Copy the data that follows exactly, and include none of its images.

* **Data**
⟨

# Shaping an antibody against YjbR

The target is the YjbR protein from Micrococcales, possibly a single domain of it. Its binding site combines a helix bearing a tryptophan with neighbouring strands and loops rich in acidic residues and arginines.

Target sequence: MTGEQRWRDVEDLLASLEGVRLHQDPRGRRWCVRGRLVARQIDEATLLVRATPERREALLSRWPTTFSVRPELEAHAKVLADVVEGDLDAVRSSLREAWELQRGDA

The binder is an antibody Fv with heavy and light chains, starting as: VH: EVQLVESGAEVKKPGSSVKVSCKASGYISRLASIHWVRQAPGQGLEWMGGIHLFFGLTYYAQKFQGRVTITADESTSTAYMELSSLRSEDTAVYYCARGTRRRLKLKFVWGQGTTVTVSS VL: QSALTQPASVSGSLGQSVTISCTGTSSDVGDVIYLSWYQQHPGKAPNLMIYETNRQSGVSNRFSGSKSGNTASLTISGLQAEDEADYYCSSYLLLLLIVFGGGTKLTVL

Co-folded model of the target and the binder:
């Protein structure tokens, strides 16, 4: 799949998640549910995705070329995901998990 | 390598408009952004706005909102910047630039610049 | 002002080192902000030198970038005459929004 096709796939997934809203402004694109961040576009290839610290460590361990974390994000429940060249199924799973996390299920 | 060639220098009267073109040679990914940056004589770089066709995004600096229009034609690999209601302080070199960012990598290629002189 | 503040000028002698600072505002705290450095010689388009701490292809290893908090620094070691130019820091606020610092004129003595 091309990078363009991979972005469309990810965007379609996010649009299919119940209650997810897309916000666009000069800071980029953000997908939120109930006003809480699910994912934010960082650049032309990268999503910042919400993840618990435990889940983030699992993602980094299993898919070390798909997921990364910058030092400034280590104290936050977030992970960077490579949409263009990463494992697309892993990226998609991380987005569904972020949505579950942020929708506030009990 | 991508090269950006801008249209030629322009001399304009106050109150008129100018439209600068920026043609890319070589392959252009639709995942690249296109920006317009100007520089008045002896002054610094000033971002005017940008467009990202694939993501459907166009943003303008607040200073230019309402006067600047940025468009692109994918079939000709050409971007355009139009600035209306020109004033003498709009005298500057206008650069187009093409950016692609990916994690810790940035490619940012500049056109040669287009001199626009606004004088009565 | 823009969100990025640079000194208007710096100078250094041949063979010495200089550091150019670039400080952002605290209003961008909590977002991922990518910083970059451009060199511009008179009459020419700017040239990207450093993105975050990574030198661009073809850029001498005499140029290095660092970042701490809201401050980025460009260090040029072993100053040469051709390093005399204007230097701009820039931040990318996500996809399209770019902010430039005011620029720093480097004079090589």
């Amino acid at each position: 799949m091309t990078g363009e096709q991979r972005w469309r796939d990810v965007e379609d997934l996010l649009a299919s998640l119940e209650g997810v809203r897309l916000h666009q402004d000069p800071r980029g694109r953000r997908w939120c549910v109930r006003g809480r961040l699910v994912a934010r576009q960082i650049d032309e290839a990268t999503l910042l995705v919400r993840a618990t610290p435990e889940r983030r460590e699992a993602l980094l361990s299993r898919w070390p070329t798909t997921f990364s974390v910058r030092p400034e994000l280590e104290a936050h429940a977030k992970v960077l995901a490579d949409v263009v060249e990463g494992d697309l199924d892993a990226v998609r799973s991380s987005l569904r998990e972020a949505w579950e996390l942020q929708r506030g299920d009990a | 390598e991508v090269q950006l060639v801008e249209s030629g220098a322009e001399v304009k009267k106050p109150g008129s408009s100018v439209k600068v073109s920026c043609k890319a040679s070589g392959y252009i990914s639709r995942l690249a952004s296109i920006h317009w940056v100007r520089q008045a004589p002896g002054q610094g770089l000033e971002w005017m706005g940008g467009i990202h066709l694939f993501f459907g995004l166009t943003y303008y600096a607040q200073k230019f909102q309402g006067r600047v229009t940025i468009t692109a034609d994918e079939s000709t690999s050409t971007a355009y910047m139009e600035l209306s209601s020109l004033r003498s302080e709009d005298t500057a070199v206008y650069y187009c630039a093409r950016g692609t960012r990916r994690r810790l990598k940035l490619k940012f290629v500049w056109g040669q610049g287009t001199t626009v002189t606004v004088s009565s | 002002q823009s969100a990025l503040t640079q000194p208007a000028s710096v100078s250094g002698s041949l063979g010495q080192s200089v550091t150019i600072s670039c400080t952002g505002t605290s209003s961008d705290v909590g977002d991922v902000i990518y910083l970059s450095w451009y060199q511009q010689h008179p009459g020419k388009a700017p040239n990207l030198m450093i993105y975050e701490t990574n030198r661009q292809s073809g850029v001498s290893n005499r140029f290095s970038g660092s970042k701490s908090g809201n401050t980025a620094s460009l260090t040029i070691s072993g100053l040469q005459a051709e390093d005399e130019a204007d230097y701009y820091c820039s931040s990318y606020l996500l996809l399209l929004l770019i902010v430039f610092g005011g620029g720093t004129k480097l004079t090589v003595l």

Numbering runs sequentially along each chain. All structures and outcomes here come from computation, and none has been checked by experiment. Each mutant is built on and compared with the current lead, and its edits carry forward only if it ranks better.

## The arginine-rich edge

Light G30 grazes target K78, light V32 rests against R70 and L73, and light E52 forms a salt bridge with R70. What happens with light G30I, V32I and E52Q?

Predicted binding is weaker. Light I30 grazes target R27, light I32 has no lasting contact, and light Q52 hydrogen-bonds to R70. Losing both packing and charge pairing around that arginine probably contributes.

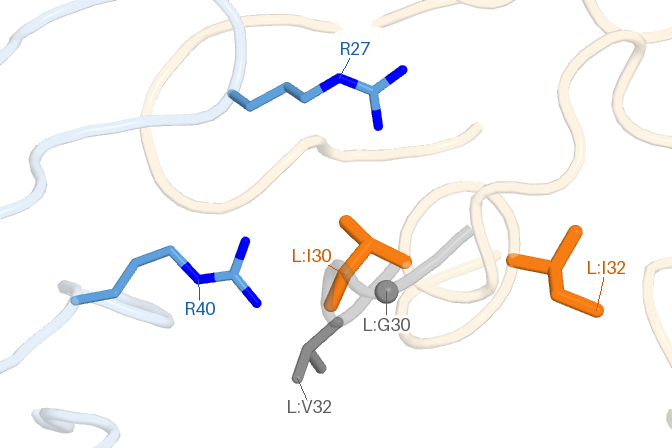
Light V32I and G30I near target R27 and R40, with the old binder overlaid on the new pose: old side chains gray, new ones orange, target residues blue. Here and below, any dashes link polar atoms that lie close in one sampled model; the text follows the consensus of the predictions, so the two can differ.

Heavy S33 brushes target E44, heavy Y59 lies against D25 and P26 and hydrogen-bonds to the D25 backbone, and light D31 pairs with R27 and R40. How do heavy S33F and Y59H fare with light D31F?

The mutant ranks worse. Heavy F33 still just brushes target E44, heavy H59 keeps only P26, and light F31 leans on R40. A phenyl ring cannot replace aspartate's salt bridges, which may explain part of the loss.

⟩

* **Solved problem**
# Shaping an antibody against YjbR

The target is the YjbR protein from Micrococcales, possibly a single domain of it. Its binding site combines a helix bearing a tryptophan with neighbouring strands and loops rich in acidic residues and arginines.

Target sequence: MTGEQRWRDVEDLLASLEGVRLHQDPRGRRWCVRGRLVARQIDEATLLVRATPERREALLSRWPTTFSVRPELEAHAKVLADVVEGDLDAVRSSLREAWELQRGDA

The binder is an antibody Fv with heavy and light chains, starting as: VH: EVQLVESGAEVKKPGSSVKVSCKASGYISRLASIHWVRQAPGQGLEWMGGIHLFFGLTYYAQKFQGRVTITADESTSTAYMELSSLRSEDTAVYYCARGTRRRLKLKFVWGQGTTVTVSS VL: QSALTQPASVSGSLGQSVTISCTGTSSDVGDVIYLSWYQQHPGKAPNLMIYETNRQSGVSNRFSGSKSGNTASLTISGLQAEDEADYYCSSYLLLLLIVFGGGTKLTVL

Co-folded model of the target and the binder:
């Protein structure tokens, strides 16, 4: 799949998640549910995705070329995901998990 | 390598408009952004706005909102910047630039610049 | 002002080192902000030198970038005459929004 096709796939997934809203402004694109961040576009290839610290460590361990974390994000429940060249199924799973996390299920 | 060639220098009267073109040679990914940056004589770089066709995004600096229009034609690999209601302080070199960012990598290629002189 | 503040000028002698600072505002705290450095010689388009701490292809290893908090620094070691130019820091606020610092004129003595 091309990078363009991979972005469309990810965007379609996010649009299919119940209650997810897309916000666009000069800071980029953000997908939120109930006003809480699910994912934010960082650049032309990268999503910042919400993840618990435990889940983030699992993602980094299993898919070390798909997921990364910058030092400034280590104290936050977030992970960077490579949409263009990463494992697309892993990226998609991380987005569904972020949505579950942020929708506030009990 | 991508090269950006801008249209030629322009001399304009106050109150008129100018439209600068920026043609890319070589392959252009639709995942690249296109920006317009100007520089008045002896002054610094000033971002005017940008467009990202694939993501459907166009943003303008607040200073230019309402006067600047940025468009692109994918079939000709050409971007355009139009600035209306020109004033003498709009005298500057206008650069187009093409950016692609990916994690810790940035490619940012500049056109040669287009001199626009606004004088009565 | 823009969100990025640079000194208007710096100078250094041949063979010495200089550091150019670039400080952002605290209003961008909590977002991922990518910083970059451009060199511009008179009459020419700017040239990207450093993105975050990574030198661009073809850029001498005499140029290095660092970042701490809201401050980025460009260090040029072993100053040469051709390093005399204007230097701009820039931040990318996500996809399209770019902010430039005011620029720093480097004079090589």
């Amino acid at each position: 799949m091309t990078g363009e096709q991979r972005w469309r796939d990810v965007e379609d997934l996010l649009a299919s998640l119940e209650g997810v809203r897309l916000h666009q402004d000069p800071r980029g694109r953000r997908w939120c549910v109930r006003g809480r961040l699910v994912a934010r576009q960082i650049d032309e290839a990268t999503l910042l995705v919400r993840a618990t610290p435990e889940r983030r460590e699992a993602l980094l361990s299993r898919w070390p070329t798909t997921f990364s974390v910058r030092p400034e994000l280590e104290a936050h429940a977030k992970v960077l995901a490579d949409v263009v060249e990463g494992d697309l199924d892993a990226v998609r799973s991380s987005l569904r998990e972020a949505w579950e996390l942020q929708r506030g299920d009990a | 390598e991508v090269q950006l060639v801008e249209s030629g220098a322009e001399v304009k009267k106050p109150g008129s408009s100018v439209k600068v073109s920026c043609k890319a040679s070589g392959y252009i990914s639709r995942l690249a952004s296109i920006h317009w940056v100007r520089q008045a004589p002896g002054q610094g770089l000033e971002w005017m706005g940008g467009i990202h066709l694939f993501f459907g995004l166009t943003y303008y600096a607040q200073k230019f909102q309402g006067r600047v229009t940025i468009t692109a034609d994918e079939s000709t690999s050409t971007a355009y910047m139009e600035l209306s209601s020109l004033r003498s302080e709009d005298t500057a070199v206008y650069y187009c630039a093409r950016g692609t960012r990916r994690r810790l990598k940035l490619k940012f290629v500049w056109g040669q610049g287009t001199t626009v002189t606004v004088s009565s | 002002q823009s969100a990025l503040t640079q000194p208007a000028s710096v100078s250094g002698s041949l063979g010495q080192s200089v550091t150019i600072s670039c400080t952002g505002t605290s209003s961008d705290v909590g977002d991922v902000i990518y910083l970059s450095w451009y060199q511009q010689h008179p009459g020419k388009a700017p040239n990207l030198m450093i993105y975050e701490t990574n030198r661009q292809s073809g850029v001498s290893n005499r140029f290095s970038g660092s970042k701490s908090g809201n401050t980025a620094s460009l260090t040029i070691s072993g100053l040469q005459a051709e390093d005399e130019a204007d230097y701009y820091c820039s931040s990318y606020l996500l996809l399209l929004l770019i902010v430039f610092g005011g620029g720093t004129k480097l004079t090589v003595l």

Numbering runs sequentially along each chain. All structures and outcomes here come from computation, and none has been checked by experiment. Each mutant is built on and compared with the current lead, and its edits carry forward only if it ranks better.

## The arginine-rich edge

Light G30 grazes target K78, light V32 rests against R70 and L73, and light E52 forms a salt bridge with R70. What happens with light G30I, V32I and E52Q?

Predicted binding is weaker. Light I30 grazes target R27, light I32 has no lasting contact, and light Q52 hydrogen-bonds to R70. Losing both packing and charge pairing around that arginine probably contributes.

Light V32I and G30I near target R27 and R40, with the old binder overlaid on the new pose: old side chains gray, new ones orange, target residues blue. Here and below, any dashes link polar atoms that lie close in one sampled model; the text follows the consensus of the predictions, so the two can differ.

Heavy S33 brushes target E44, heavy Y59 lies against D25 and P26 and hydrogen-bonds to the D25 backbone, and light D31 pairs with R27 and R40. How do heavy S33F and Y59H fare with light D31F?

The mutant ranks worse. Heavy F33 still just brushes target E44, heavy H59 keeps only P26, and light F31 leans on R40. A phenyl ring cannot replace aspartate's salt bridges, which may explain part of the loss.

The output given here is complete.